2010 年 59 巻 2 号 p. 233-242
Circadian rhythms are approximate 24-hour biological cycles that synchronize the timing of an organism's behavior and physiology to daily environmental changes. This endogenously generated temporal coordination has been experimentally shown to provide an adaptive advantage by enhancing an organism's ability to anticipate daily changes in light, temperature and humidity etc. The molecular mechanism responsible for generating circadian rhythms is a highly conserved gene regulatory network composed of transcriptional-translational feedback loops referred to as the Core-Clock. In mammals, the proteins encoded by Core-Clock genes, Bmal1 and Clock, dimerize to drive transcription of Period and Cryptochrome and the protein products of these genes down-regulate BMAL1 and CLOCK function. BMAL1:CLOCK heterodimers also transcriptionally regulate a group of genes referred to as clock-controlled genes which are believed to be necessary for maintenance of normal cell physiology.

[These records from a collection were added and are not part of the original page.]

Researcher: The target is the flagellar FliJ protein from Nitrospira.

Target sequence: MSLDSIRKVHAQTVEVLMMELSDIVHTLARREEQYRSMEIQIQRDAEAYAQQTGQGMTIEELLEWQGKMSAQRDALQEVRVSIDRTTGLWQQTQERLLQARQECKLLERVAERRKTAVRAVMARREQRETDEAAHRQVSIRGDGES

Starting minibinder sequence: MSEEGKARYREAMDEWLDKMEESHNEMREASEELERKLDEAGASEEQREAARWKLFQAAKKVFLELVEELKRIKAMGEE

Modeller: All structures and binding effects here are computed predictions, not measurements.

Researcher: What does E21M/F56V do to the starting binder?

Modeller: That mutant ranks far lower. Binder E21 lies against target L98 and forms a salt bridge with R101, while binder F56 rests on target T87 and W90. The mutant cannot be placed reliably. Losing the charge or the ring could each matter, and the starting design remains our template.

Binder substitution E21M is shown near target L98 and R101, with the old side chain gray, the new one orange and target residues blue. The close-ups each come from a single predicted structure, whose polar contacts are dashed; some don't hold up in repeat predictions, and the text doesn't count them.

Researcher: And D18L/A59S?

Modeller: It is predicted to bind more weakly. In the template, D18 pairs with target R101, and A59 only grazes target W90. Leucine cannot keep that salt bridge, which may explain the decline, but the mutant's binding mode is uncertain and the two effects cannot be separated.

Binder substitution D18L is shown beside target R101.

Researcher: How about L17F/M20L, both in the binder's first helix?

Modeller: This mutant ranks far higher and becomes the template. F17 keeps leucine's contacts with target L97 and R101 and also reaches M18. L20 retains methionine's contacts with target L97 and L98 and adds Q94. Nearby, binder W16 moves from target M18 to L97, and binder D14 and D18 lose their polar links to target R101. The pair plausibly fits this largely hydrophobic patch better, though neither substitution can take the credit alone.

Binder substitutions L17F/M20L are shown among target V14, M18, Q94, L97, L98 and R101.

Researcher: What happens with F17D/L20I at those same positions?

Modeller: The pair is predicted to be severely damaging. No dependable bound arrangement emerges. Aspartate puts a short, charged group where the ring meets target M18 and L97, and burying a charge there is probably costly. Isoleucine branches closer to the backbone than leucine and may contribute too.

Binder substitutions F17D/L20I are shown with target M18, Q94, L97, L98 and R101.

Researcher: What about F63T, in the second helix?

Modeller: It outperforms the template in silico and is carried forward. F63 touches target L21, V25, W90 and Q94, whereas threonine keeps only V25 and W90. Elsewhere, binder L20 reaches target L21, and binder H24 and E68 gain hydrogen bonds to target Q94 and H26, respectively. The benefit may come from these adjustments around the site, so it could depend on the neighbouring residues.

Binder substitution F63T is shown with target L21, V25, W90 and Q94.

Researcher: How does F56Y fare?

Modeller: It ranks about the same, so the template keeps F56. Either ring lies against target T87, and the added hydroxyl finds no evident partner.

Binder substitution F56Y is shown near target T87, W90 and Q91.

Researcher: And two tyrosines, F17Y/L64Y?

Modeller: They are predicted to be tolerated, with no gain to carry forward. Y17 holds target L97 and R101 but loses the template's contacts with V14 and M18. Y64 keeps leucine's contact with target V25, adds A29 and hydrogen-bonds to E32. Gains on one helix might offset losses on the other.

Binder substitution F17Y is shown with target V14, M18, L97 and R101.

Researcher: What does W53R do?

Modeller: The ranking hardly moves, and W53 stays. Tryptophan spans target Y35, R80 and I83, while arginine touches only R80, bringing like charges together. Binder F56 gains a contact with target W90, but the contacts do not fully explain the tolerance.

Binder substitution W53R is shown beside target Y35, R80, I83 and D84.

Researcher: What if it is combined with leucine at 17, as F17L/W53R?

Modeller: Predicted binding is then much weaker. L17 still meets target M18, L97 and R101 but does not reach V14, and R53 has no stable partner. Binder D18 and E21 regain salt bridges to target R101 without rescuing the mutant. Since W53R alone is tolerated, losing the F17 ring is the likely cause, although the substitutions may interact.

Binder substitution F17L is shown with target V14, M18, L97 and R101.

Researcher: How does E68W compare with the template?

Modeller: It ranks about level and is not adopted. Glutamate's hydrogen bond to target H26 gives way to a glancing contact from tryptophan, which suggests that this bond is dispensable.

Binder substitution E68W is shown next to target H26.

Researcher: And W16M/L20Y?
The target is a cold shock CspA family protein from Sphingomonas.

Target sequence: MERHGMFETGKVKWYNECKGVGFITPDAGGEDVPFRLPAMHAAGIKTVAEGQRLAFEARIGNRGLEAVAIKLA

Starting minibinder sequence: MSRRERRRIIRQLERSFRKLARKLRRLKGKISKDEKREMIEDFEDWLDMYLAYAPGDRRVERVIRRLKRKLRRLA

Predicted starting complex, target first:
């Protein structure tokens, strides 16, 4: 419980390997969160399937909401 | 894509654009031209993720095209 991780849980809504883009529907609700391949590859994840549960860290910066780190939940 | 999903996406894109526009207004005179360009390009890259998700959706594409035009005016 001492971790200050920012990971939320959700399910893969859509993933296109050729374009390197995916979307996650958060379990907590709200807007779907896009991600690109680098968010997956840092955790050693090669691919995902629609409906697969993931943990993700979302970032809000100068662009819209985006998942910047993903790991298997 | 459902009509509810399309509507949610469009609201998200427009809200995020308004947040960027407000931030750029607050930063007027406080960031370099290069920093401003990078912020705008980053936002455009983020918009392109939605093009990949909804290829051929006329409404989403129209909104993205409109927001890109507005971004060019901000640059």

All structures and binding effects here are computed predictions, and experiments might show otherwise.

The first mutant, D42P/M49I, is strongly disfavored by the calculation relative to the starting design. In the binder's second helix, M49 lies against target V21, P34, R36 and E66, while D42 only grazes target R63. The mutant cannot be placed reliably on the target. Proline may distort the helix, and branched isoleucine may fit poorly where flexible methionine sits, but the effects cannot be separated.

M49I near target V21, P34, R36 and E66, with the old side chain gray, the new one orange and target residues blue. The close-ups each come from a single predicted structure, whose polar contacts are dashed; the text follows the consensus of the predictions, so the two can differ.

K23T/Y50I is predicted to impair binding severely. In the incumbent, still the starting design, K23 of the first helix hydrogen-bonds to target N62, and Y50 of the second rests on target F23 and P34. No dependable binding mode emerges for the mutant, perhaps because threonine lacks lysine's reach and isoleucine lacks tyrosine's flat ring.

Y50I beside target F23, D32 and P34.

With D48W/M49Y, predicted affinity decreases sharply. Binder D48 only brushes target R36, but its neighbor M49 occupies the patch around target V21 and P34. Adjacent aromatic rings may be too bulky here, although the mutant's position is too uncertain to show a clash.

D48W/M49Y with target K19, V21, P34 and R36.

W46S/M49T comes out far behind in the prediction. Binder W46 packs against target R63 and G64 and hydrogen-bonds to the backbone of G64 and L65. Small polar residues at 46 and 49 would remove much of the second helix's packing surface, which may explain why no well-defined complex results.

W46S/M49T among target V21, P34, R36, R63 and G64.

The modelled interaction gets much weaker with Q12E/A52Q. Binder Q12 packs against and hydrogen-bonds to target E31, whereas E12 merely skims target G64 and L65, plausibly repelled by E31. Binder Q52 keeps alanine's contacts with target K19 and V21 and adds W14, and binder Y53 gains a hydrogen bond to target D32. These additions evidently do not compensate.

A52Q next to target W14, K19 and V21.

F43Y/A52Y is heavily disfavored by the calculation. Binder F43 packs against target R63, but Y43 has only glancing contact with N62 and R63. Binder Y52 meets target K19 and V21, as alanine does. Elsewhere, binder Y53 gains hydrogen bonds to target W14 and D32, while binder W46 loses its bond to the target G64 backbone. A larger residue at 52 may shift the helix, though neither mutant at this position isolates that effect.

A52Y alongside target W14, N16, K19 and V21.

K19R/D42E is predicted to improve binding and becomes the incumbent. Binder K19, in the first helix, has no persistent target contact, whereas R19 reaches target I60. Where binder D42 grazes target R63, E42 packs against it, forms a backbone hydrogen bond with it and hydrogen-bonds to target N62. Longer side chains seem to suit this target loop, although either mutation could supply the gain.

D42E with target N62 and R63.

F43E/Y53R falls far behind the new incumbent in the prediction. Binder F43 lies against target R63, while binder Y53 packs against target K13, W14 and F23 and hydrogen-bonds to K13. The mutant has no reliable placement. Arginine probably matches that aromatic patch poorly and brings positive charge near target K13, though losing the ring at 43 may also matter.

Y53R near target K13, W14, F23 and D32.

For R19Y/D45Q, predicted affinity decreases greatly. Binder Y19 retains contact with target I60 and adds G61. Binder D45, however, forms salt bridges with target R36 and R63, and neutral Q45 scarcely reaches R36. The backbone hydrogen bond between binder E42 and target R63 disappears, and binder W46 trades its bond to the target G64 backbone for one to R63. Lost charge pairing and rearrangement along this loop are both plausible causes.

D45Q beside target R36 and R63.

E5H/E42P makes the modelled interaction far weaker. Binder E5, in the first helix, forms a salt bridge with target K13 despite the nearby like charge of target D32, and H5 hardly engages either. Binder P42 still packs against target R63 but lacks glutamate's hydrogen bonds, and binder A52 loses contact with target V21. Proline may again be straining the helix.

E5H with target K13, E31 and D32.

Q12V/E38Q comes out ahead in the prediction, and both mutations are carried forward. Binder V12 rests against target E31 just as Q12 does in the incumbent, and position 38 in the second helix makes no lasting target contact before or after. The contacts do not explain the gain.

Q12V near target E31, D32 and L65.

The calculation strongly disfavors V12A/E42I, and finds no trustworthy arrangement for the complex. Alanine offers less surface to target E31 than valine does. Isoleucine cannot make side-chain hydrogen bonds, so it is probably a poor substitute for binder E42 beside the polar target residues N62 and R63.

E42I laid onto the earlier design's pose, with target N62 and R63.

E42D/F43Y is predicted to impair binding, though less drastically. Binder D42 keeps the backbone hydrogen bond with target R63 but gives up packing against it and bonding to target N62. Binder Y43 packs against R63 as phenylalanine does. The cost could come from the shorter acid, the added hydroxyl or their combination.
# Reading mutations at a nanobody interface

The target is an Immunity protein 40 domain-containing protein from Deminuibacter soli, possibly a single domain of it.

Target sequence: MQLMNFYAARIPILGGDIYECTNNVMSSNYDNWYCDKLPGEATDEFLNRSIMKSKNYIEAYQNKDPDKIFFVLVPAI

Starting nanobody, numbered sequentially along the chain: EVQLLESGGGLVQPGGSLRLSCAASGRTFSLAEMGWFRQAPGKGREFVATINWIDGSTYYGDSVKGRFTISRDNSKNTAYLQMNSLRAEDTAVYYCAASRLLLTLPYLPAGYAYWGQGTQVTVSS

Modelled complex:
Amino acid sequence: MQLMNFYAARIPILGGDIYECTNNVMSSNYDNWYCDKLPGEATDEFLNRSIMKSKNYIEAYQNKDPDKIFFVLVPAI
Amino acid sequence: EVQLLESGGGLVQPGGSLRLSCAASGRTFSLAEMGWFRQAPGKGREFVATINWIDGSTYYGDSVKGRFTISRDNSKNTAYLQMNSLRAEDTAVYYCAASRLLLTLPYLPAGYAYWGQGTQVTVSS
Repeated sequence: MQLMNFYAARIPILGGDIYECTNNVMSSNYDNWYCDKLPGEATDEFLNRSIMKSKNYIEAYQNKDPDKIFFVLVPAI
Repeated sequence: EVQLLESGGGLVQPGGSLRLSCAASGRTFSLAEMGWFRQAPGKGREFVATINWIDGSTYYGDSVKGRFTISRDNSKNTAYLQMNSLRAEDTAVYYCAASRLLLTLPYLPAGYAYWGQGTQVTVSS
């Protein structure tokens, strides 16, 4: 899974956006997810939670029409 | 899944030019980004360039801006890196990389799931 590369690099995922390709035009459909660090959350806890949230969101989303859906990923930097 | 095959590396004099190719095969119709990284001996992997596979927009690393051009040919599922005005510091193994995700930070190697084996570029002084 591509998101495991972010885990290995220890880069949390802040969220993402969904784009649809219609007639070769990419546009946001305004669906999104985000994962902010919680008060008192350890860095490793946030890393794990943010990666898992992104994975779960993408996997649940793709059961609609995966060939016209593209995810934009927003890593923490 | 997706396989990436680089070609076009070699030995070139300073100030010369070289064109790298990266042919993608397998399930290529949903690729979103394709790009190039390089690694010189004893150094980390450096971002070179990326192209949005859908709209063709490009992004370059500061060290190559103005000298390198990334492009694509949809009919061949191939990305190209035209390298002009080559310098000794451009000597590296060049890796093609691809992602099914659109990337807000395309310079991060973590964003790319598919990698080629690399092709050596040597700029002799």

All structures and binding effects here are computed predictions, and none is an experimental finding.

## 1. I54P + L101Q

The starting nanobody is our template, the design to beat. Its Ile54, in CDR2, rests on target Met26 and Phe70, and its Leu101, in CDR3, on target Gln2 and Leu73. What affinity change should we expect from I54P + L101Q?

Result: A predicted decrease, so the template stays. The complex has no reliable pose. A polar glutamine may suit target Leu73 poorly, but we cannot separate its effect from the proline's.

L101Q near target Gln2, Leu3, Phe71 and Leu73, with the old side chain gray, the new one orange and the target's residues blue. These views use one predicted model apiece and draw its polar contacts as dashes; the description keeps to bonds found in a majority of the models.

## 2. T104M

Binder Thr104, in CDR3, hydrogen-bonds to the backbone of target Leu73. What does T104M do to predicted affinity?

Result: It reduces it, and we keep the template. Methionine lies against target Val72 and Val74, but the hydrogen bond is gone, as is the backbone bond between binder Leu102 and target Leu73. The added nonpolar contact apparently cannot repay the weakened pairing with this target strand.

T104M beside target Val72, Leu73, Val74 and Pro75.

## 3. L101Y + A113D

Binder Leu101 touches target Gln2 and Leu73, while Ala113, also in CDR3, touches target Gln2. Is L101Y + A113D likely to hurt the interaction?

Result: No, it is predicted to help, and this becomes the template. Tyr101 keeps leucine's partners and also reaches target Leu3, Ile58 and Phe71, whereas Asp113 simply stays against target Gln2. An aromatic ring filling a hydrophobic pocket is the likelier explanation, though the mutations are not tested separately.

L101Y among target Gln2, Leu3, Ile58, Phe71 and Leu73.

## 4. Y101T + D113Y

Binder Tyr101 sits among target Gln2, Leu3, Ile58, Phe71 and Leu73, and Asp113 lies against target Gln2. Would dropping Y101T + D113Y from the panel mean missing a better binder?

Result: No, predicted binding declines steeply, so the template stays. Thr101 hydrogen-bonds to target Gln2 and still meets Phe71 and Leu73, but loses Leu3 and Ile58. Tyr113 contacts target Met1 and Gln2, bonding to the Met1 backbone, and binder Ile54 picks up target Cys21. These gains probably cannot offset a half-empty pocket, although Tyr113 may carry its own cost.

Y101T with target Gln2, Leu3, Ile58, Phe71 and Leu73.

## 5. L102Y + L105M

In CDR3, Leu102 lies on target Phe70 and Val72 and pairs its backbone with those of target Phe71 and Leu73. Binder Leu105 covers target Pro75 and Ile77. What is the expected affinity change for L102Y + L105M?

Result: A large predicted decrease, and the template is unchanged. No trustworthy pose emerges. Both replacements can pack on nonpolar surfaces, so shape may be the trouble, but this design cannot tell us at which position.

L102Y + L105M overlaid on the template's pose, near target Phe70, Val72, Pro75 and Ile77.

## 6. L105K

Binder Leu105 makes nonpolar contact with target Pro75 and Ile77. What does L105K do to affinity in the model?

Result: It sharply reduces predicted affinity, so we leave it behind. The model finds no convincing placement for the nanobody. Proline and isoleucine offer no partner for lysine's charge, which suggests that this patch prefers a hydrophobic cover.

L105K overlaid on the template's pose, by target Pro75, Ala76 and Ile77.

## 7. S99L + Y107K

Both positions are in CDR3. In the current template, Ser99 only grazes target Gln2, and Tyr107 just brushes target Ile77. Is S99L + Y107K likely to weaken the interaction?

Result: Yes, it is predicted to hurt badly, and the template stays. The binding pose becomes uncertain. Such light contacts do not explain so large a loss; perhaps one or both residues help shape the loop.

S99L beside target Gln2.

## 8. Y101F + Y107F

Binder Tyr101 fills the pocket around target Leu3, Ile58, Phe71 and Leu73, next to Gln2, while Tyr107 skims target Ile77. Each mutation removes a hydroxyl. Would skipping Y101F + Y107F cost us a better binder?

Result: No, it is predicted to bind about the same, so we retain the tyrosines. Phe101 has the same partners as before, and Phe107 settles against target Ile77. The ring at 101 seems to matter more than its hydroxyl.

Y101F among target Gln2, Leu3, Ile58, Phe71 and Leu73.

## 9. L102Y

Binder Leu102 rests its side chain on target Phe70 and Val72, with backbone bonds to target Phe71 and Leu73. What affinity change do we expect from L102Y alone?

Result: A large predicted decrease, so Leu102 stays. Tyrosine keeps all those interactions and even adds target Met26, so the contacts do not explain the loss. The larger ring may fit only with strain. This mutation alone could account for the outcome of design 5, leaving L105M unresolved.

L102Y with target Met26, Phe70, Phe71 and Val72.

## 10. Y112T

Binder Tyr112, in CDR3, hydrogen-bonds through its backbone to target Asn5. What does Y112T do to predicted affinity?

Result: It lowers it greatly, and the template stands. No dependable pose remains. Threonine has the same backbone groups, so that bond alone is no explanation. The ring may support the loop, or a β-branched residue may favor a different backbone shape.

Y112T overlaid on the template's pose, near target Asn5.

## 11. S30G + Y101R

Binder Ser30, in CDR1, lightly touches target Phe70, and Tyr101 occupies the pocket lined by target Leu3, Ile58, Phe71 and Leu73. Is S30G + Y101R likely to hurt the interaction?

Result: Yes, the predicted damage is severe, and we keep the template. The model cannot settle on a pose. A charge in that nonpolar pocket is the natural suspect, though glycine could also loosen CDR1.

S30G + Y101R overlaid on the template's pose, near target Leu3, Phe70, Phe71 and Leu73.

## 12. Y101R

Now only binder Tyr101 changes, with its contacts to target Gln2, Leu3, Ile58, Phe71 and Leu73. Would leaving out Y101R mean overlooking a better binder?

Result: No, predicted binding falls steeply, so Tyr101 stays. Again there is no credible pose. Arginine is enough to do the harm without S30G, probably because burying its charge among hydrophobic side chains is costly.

In this review, the bases of the circadian rhythms regulation in the central/peripheral tissues are discussed. Particular emphasis has been placed on understanding of circadian regulation of skeletal muscle structure and function. Recently, tissue-specific circadian transcriptome including MyoD1, which is the well-known myogenic lineage regulator, were identified in skeletal muscle. Understanding the molecular, physiological and biophysical mechanisms through which the Core-Clock genes and the tissue-specific circadian transcriptome maintain skeletal muscle structure/function is of great significance with broad translational implications associated with chronic disease, metabolic failure and disuse.